Estimates vary, but nuclear and mitochondrial DNA evidence suggests that the allele split between canis lupus familiaris and canis lupus occurred 11 to 32 thousand years ago. Dogs were domesticated prior to the advent of farming, and they’ve been with us ever since. Humans have availed themselves of selective breeding and dogs’ natural propensity for obedience to create something entirely other than their wild forebears. Where once stalked a mess of snarling teeth and patient hunting tactics now stood a loyal, resolute friend ready to render aid and comfort fit to purpose bred. 

But behind every face-lick, behind every tail-wag, behind every ball fetched and every belly proffered for a friendly rub beats the thick blood of the pack. There is no domesticated dog too pampered, too effete, too enervated that the ancient call to carnage is completely snuffed. The aroma of terror is too delicious to ignore. It can only be managed, and even then only by a willingly-offered, voluntary arrangement of dominion. The man is the master. The master is good. Obey.

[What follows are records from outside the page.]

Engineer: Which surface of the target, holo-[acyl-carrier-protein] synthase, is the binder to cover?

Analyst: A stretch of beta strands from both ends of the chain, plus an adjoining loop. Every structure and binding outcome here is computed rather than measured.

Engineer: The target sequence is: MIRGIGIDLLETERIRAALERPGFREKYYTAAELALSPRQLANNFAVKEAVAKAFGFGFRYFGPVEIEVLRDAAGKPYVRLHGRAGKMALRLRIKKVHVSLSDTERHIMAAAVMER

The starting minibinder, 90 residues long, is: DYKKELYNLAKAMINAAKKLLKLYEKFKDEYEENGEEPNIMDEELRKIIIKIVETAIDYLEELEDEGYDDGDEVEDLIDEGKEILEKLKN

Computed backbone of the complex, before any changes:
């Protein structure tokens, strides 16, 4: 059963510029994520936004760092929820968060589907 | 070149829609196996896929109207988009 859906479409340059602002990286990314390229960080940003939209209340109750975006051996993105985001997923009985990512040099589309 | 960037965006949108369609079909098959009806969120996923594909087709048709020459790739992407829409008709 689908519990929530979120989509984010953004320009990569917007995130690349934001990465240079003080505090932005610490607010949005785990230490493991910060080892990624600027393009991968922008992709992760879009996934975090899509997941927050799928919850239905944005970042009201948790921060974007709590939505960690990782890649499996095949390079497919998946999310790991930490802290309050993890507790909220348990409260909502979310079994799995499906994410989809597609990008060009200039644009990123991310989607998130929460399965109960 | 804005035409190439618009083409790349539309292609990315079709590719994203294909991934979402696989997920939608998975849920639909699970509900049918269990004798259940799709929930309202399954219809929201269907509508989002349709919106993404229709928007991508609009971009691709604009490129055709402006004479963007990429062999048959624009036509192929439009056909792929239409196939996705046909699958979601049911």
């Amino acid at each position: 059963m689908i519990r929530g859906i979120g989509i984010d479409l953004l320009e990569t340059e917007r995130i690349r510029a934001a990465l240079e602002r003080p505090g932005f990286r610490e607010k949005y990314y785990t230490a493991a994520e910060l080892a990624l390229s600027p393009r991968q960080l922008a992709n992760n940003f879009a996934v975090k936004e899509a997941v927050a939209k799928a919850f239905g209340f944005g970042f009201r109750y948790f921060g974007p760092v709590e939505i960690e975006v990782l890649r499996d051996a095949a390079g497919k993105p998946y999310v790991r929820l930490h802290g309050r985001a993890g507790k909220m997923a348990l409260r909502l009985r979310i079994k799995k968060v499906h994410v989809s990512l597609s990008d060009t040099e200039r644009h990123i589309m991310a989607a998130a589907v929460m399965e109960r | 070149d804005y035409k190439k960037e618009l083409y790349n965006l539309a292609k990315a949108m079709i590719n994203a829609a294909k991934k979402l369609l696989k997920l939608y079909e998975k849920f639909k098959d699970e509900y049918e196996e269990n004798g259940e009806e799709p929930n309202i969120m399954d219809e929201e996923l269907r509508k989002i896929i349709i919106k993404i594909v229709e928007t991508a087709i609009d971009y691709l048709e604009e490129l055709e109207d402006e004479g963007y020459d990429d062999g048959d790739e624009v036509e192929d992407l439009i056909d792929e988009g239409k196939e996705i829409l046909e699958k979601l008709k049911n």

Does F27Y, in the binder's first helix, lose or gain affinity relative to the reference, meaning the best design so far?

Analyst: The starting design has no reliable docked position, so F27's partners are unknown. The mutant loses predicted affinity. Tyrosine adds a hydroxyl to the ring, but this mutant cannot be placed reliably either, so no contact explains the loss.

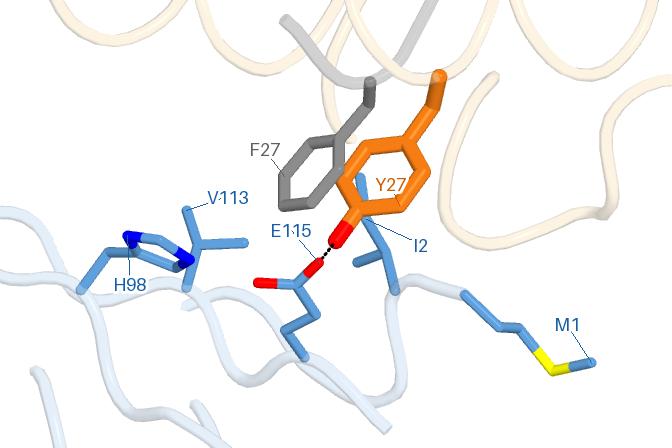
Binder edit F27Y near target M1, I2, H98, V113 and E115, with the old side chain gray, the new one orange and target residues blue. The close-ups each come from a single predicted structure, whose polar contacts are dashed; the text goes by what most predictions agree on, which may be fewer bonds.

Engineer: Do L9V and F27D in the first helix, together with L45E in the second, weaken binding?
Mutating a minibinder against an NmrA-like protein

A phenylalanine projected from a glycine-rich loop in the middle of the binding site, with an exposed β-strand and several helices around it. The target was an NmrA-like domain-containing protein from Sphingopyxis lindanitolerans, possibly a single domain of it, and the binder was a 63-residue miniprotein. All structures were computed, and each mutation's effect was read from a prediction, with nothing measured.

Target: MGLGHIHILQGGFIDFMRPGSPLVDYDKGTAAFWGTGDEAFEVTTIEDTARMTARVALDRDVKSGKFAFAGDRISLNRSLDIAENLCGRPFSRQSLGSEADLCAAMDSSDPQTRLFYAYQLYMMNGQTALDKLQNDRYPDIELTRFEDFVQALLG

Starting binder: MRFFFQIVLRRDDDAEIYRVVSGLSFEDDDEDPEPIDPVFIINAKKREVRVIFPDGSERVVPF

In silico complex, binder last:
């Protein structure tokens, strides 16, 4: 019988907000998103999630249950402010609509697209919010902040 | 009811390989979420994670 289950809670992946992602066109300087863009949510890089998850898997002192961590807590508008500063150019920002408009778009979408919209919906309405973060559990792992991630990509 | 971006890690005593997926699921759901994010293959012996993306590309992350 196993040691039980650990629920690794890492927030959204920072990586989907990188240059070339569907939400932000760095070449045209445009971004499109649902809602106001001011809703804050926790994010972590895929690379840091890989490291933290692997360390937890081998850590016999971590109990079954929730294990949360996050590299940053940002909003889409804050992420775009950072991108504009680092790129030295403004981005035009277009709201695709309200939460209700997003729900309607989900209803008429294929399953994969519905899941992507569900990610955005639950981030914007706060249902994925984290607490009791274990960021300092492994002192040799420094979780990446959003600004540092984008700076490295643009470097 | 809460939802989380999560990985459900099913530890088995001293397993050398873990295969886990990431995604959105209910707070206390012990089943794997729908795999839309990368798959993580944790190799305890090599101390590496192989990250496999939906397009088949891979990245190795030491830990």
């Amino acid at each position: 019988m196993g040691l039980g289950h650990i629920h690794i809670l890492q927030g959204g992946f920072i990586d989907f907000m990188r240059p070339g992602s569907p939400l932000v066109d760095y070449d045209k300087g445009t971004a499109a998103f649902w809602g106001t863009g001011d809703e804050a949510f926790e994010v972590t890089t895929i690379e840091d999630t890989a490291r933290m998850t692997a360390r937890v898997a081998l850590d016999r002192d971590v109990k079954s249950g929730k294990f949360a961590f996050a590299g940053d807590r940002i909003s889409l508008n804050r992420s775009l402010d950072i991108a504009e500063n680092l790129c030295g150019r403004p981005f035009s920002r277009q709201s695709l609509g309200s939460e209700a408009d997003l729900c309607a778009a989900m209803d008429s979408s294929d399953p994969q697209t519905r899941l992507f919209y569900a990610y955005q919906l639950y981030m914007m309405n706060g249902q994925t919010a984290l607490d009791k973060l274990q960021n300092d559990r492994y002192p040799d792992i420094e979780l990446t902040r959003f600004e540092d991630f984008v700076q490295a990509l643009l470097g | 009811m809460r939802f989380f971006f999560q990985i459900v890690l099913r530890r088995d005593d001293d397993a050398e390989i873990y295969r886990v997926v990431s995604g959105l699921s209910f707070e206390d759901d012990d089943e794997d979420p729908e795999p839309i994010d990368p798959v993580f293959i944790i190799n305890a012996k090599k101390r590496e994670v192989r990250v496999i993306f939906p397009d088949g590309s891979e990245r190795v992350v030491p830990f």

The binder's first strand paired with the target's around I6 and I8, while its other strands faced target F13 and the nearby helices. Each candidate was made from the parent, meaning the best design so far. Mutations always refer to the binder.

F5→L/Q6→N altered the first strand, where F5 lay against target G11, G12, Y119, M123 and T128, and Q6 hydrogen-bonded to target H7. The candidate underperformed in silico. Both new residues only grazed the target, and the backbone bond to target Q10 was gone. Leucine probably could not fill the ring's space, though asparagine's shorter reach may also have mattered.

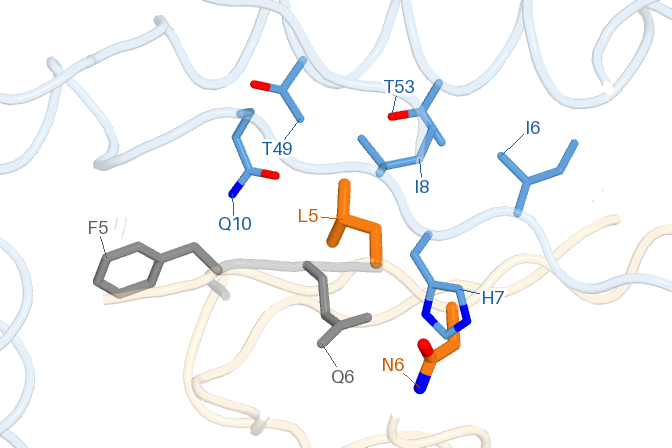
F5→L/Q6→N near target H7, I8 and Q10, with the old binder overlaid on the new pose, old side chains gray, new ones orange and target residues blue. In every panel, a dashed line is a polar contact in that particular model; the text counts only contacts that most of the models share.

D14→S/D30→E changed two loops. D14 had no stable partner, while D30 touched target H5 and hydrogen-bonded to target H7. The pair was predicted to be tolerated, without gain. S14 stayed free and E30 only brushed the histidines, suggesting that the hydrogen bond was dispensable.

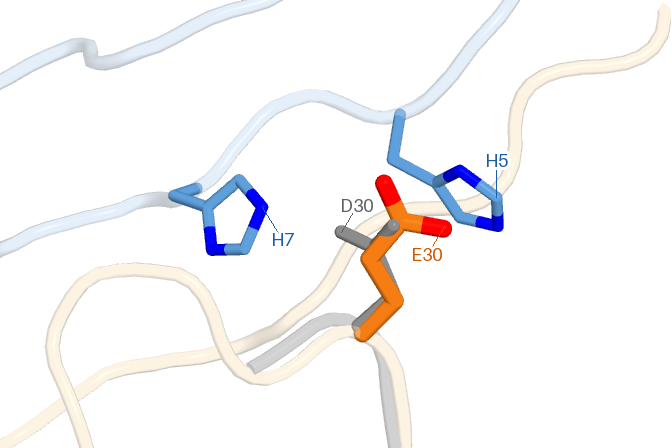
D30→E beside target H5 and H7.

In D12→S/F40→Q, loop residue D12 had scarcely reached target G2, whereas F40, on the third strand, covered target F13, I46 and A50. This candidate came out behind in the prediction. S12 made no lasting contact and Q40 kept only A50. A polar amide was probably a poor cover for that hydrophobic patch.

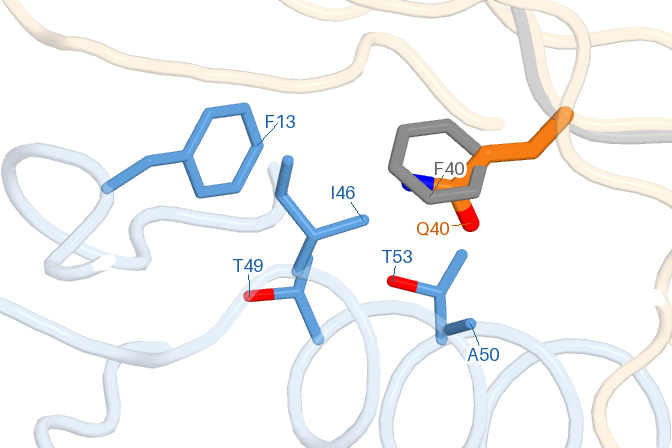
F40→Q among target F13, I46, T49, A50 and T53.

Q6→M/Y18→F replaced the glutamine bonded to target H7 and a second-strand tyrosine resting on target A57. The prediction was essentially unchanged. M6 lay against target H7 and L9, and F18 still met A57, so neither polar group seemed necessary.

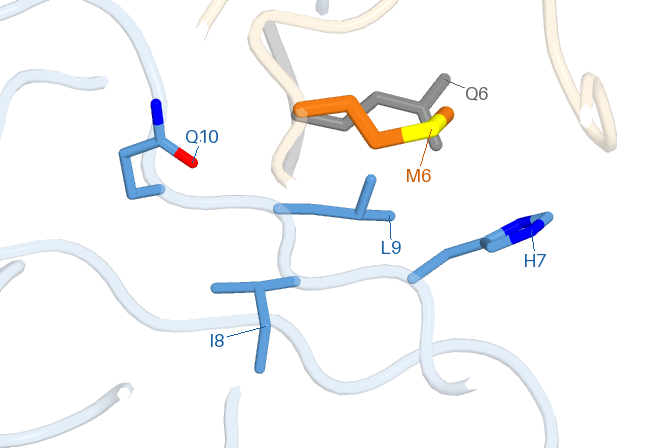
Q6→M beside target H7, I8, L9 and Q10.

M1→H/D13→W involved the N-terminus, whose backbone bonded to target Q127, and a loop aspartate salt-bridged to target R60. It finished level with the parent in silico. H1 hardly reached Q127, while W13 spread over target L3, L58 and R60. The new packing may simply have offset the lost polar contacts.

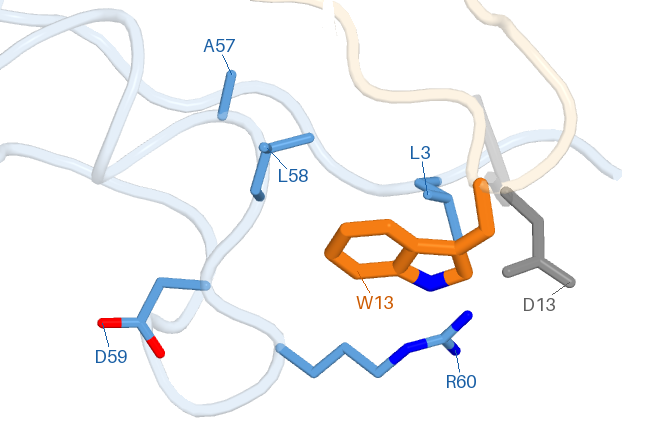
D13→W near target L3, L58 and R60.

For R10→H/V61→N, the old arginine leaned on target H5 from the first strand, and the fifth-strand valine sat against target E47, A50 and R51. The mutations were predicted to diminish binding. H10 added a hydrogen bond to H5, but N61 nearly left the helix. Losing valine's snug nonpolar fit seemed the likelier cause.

Of course, we know that the master is not always good. As a species-wide (dare I say ‘genetic?’) heuristic, it serves well enough for the domesticated dog to have conquered the planet alongside humanity, but it is no great secret that the custody of dogs can fall to cruel, abusive, negligent, or merely stupid humans. Overall however, the switch from the red-in-claw-and-tooth natural pack to a tummy-rub-and-table-scraps ersatz pack huddled around a campfire was good for the species. What may be a bum deal for the occasional dog is a screaming bargain for dogkind. Human caretakers, blessed as they are with wits, cunning, and a curious propensity to transform the endowments of nature into devices that greatly amplify their paltry physical endowments, need never fear a canine uprising. A human master is a secure master. A human master will never rip out a dog’s throat for a minor violation of the social conventions of the pack. A human cannot lose social status to a dog. Canine pack leaders are not so secure.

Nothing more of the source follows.